What you should do: Take the lines below from the first through the one that contains "The starting design" and copy them exactly.

Source records:
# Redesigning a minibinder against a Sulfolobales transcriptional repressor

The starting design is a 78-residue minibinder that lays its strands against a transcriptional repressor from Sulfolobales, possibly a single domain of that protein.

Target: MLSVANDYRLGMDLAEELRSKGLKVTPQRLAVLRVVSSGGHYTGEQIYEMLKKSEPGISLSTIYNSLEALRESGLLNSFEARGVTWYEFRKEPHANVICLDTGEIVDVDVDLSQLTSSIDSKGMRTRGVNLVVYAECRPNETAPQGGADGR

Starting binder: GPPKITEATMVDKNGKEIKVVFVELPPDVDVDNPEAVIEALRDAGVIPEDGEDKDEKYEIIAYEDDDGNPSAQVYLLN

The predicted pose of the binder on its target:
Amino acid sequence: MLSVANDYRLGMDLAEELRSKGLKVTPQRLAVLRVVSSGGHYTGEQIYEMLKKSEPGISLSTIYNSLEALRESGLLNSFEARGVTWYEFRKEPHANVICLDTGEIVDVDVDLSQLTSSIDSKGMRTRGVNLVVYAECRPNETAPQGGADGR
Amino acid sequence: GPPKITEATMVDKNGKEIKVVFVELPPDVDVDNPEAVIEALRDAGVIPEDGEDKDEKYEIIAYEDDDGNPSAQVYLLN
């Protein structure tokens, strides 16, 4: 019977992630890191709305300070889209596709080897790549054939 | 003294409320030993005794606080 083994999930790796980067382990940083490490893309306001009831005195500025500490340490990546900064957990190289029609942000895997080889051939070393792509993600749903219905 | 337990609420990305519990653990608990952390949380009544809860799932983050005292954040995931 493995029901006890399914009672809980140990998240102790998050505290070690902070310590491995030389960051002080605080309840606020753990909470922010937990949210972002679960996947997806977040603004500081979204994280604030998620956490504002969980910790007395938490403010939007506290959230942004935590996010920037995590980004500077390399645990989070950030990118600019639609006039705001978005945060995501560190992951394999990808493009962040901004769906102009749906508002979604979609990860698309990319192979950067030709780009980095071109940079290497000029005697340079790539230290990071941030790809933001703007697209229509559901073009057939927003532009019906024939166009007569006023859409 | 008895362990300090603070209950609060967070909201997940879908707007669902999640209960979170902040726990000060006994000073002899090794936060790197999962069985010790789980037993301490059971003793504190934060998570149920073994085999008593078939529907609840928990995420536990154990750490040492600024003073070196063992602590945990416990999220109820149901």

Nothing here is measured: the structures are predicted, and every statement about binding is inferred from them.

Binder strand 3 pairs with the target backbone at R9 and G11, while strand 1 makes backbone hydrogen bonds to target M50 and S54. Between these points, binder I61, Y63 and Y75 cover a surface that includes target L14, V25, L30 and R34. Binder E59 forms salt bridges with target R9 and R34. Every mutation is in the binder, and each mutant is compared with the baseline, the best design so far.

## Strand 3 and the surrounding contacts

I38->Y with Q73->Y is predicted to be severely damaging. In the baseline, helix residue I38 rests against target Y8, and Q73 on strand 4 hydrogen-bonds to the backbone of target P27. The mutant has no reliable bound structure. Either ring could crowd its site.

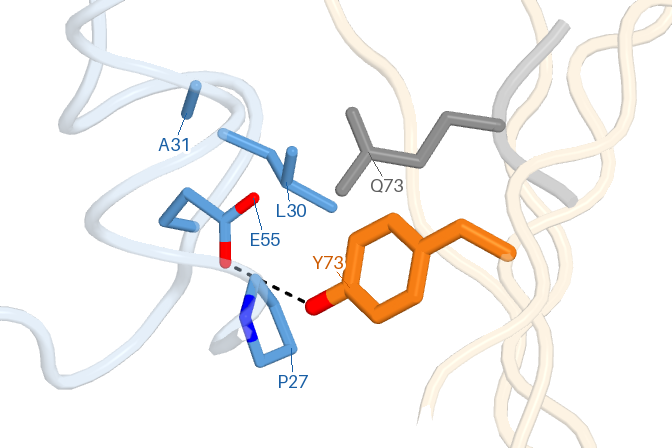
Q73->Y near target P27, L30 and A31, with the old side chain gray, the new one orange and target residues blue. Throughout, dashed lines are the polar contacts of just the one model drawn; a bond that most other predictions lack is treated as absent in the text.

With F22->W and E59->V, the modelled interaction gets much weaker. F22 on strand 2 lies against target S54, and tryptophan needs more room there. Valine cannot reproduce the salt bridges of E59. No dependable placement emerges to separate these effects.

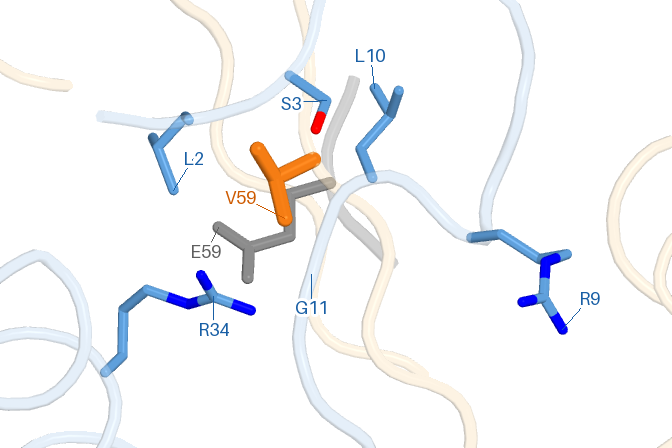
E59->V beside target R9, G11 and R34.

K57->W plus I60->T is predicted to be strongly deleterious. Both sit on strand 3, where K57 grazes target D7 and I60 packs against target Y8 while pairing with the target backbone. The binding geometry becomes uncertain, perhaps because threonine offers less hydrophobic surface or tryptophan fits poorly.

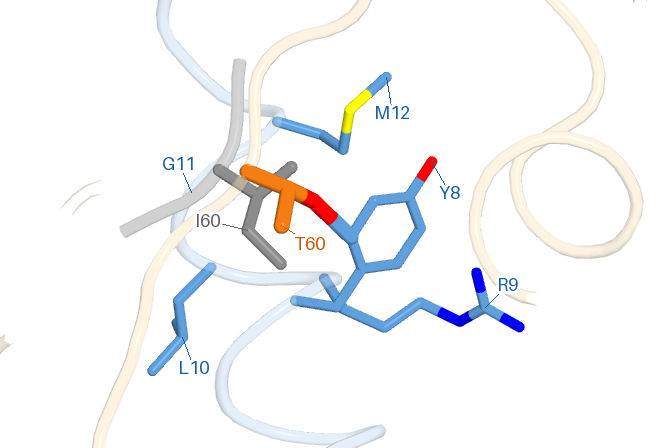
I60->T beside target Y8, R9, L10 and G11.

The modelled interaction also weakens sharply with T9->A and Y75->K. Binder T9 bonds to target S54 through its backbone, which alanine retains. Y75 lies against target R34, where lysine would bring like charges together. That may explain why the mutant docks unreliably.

Exercise output:
# Redesigning a minibinder against a Sulfolobales transcriptional repressor

The starting design is a 78-residue minibinder that lays its strands against a transcriptional repressor from Sulfolobales, possibly a single domain of that protein.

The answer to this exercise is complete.